Stretch goal 1: A Geometric Bar Plot of the Population Distribution of Senegal’s Regions and Districts
This bar plot provides further information about the distribution of Sengal’s population by also including subgroups of the district’s in each region. This plot further highlights the contrast between the population of Gabon’s western and eastern regions.
Stretch goal 2: A 3-dimensional Model of the Population Density of Senegal and its Regions
The 3D plot below also visualizes Senegal’s population density. In addition to having a higher instensity on the heat map, regions are taller if they have a higher population.
Defacto Descriptions of Human Settlements
In this part of the project I modeled the “defacto” descriptions of human settlements in Sengal’s kedougou region by showing the areas in which people congregate. I chose to focus my analysis to the kedougou region because it is Senegal’s least populated and most rural region (my research indicated that it is teaming with wildlife). This provided two benefits: it is computationally easier to examine a region with a small population and, more importanly, I wanted to examine a lesser populated rural area because those areas usually get overlooked by nationally representitive surveys.

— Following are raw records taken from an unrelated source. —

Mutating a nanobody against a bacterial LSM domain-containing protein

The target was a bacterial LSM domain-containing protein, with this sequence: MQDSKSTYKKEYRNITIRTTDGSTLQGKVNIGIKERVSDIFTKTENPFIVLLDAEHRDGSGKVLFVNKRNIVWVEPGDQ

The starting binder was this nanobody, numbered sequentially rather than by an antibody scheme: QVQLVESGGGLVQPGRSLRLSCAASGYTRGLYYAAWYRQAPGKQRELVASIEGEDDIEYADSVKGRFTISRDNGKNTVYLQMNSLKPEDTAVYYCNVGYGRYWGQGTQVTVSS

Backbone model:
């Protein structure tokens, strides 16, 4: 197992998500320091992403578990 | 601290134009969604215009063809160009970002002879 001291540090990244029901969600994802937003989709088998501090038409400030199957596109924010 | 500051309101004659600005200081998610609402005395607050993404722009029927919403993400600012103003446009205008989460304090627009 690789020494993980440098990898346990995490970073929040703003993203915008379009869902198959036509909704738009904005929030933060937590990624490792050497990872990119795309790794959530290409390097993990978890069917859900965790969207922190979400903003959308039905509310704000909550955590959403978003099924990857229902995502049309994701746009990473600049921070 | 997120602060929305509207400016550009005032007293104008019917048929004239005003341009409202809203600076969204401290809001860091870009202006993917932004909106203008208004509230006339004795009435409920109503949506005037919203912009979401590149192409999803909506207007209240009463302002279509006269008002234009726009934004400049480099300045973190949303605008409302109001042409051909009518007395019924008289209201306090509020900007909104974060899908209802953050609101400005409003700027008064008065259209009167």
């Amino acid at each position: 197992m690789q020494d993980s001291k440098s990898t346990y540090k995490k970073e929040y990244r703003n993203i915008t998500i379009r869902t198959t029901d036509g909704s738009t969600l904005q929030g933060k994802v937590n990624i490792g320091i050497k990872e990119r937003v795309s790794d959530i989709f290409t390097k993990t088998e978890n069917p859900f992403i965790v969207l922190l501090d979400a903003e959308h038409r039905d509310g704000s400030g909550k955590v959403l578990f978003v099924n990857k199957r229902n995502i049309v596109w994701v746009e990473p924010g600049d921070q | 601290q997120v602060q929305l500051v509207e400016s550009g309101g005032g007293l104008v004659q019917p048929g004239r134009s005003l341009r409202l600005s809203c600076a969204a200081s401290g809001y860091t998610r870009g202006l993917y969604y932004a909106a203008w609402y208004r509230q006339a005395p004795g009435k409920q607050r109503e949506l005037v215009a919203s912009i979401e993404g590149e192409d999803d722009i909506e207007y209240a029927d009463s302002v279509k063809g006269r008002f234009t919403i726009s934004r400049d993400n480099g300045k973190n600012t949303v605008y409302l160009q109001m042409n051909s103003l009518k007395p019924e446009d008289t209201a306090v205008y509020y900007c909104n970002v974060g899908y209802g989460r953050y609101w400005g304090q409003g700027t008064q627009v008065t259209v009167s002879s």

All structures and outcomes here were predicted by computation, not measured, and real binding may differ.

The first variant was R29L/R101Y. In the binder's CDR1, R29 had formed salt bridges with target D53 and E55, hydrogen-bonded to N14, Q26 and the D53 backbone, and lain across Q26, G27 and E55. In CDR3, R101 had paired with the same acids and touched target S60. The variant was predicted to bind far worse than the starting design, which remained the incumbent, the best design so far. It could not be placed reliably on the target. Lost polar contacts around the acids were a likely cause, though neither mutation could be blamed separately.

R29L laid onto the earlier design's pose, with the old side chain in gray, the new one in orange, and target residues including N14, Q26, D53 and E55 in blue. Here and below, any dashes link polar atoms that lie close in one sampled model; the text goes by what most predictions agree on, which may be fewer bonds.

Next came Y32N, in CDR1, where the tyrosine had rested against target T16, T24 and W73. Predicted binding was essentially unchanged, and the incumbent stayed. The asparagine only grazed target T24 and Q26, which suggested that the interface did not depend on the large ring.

I began by first modeling the kedougou district within the kedougou region. These plots show the population density of kedougou. The first plot is a population raster on top of a map shapefile and the second uses its shapefile to calculate the population density with rpoint and plots this on top of the first plot.
I then ploted the countour lines, which represent the De Facto human settlements, over the density image. I filtered the map to remove polygons that might be outliers (too large or too small densities and populations), such as those with absurdy high or low densities and populations. I used this information to map the Urbanized areas in kedougou with its population densities.
I expanded my analysis of De Facto Urban settlements in the kedougou region by adding the district of Salaya. I repeated the steps from the kedougou plots above with Salaya and then created a model of Urbanized areas in the kedougou and Salaya districts.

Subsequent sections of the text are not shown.